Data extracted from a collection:
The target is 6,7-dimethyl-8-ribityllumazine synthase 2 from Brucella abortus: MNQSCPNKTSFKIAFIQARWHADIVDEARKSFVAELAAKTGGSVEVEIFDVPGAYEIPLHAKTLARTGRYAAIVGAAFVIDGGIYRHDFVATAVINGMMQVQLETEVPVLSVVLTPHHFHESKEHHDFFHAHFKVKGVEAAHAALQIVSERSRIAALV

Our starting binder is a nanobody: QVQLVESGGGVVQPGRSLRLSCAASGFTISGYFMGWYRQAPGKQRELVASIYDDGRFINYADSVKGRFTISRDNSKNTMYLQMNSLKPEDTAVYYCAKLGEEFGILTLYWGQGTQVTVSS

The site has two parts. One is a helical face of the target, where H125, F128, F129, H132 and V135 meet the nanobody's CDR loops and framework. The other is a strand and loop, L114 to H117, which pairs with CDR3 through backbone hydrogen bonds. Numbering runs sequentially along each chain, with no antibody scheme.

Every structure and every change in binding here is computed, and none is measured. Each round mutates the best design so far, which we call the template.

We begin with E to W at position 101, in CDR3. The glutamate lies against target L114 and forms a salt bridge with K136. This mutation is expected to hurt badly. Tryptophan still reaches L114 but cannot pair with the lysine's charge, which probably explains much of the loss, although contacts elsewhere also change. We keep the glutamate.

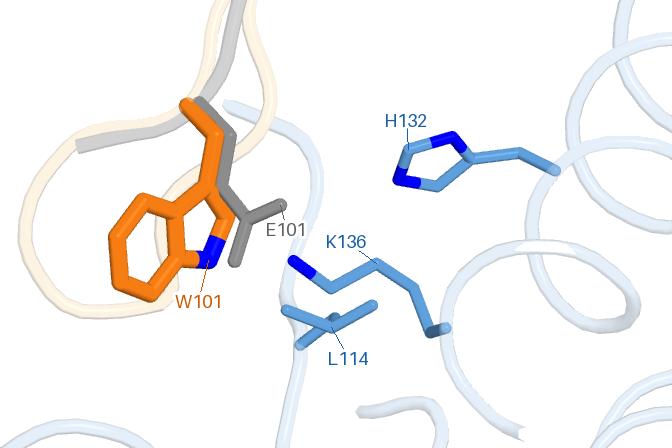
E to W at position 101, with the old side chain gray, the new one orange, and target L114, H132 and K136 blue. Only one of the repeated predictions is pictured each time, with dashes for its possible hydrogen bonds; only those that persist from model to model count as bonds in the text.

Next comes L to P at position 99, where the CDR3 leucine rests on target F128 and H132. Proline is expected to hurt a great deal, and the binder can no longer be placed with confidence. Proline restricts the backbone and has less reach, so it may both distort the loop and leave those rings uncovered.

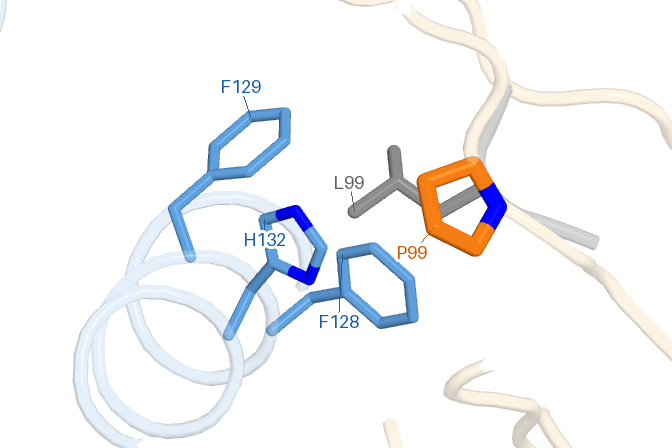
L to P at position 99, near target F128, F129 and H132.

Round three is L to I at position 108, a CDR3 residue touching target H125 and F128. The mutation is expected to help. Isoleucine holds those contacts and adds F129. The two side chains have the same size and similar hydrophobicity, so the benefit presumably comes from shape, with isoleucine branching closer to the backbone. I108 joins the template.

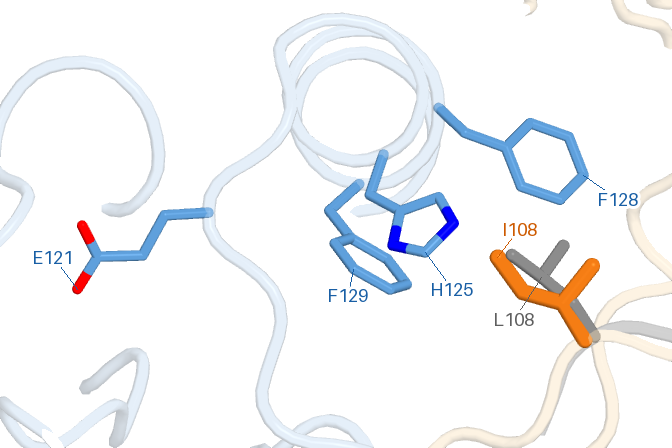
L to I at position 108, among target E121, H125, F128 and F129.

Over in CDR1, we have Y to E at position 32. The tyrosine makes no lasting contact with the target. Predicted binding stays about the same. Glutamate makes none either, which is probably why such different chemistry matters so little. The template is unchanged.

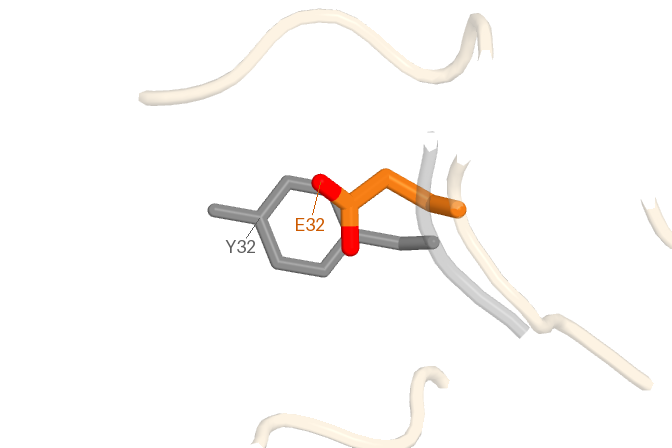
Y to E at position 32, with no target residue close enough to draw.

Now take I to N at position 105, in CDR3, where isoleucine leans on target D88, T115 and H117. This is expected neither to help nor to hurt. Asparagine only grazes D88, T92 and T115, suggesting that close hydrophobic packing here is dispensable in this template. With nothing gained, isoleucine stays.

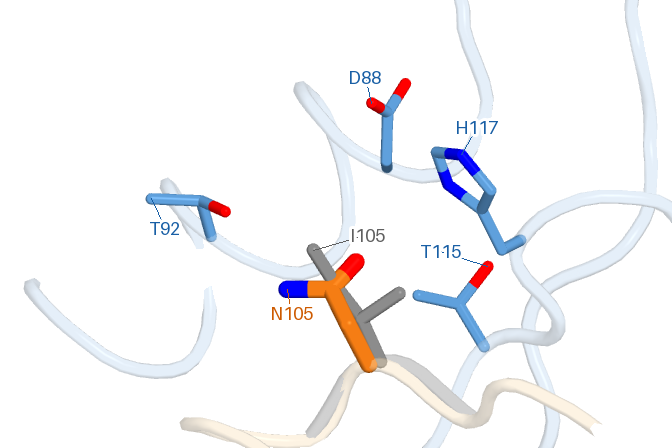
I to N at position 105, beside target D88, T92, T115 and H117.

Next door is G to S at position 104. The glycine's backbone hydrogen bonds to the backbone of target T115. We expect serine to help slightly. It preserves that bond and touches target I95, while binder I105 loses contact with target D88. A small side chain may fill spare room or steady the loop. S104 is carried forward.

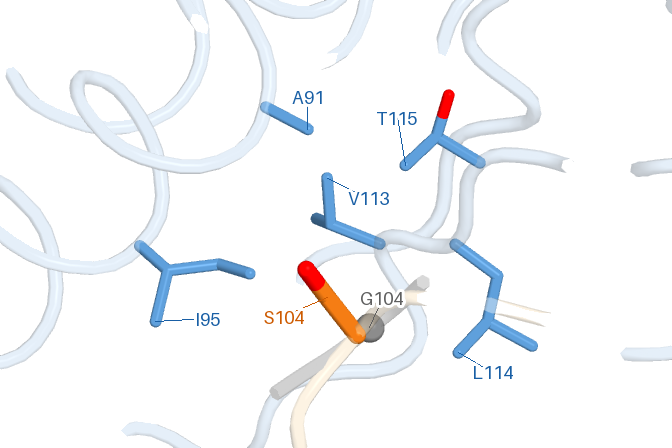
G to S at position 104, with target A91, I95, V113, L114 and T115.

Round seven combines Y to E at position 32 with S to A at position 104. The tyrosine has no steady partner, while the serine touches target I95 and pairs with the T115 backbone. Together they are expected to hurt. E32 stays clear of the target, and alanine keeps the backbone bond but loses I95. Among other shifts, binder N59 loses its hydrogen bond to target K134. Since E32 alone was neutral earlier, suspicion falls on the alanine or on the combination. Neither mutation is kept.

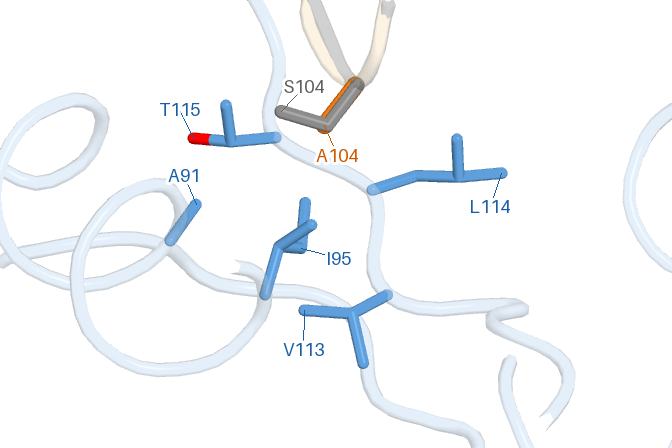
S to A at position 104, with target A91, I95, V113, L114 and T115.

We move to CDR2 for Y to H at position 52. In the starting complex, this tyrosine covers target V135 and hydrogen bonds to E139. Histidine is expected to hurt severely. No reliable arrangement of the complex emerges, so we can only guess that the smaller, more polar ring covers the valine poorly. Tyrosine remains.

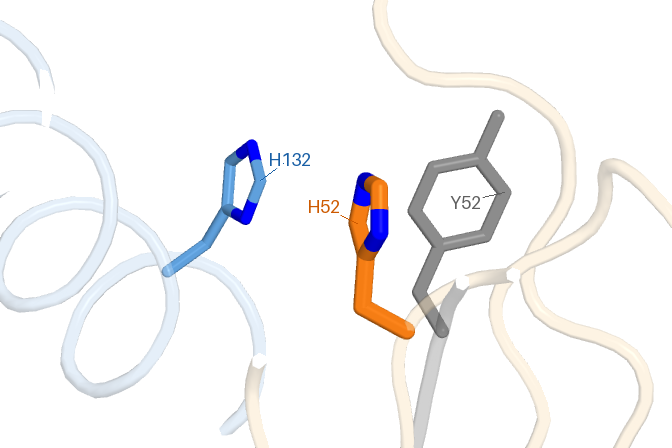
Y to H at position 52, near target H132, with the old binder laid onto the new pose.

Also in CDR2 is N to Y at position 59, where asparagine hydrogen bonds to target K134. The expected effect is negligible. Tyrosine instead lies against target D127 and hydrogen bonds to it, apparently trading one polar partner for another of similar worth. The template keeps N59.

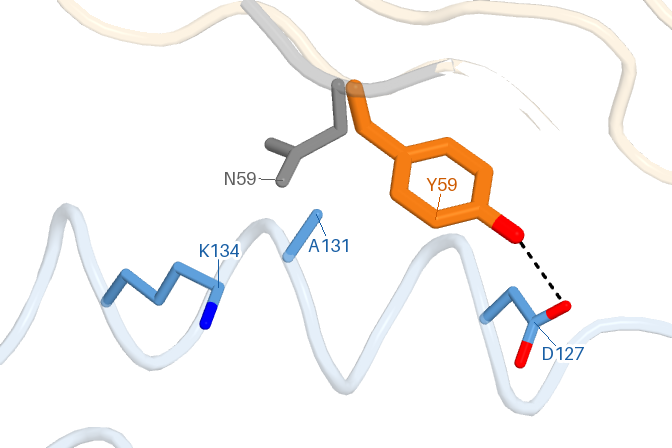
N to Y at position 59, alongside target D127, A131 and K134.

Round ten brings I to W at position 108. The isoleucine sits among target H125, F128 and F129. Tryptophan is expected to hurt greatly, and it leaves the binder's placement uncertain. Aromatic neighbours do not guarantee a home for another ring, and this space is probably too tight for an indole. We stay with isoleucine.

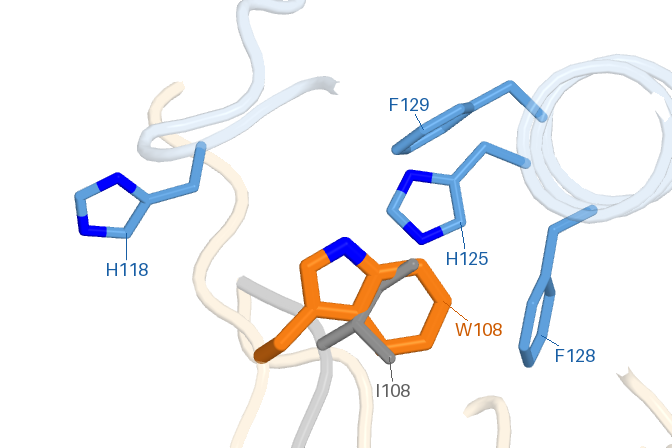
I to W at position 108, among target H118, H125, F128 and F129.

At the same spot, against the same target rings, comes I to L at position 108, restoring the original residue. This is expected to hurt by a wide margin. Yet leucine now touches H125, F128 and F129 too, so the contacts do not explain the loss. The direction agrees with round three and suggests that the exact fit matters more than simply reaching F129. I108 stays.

= Action item =
The result should be an exact copy of only the lines above from the one that holds "The site has" through the one that holds "E to W at position 101, with", both ends included, without pictures.

= Result =
The site has two parts. One is a helical face of the target, where H125, F128, F129, H132 and V135 meet the nanobody's CDR loops and framework. The other is a strand and loop, L114 to H117, which pairs with CDR3 through backbone hydrogen bonds. Numbering runs sequentially along each chain, with no antibody scheme.

Every structure and every change in binding here is computed, and none is measured. Each round mutates the best design so far, which we call the template.

We begin with E to W at position 101, in CDR3. The glutamate lies against target L114 and forms a salt bridge with K136. This mutation is expected to hurt badly. Tryptophan still reaches L114 but cannot pair with the lysine's charge, which probably explains much of the loss, although contacts elsewhere also change. We keep the glutamate.

E to W at position 101, with the old side chain gray, the new one orange, and target L114, H132 and K136 blue. Only one of the repeated predictions is pictured each time, with dashes for its possible hydrogen bonds; only those that persist from model to model count as bonds in the text.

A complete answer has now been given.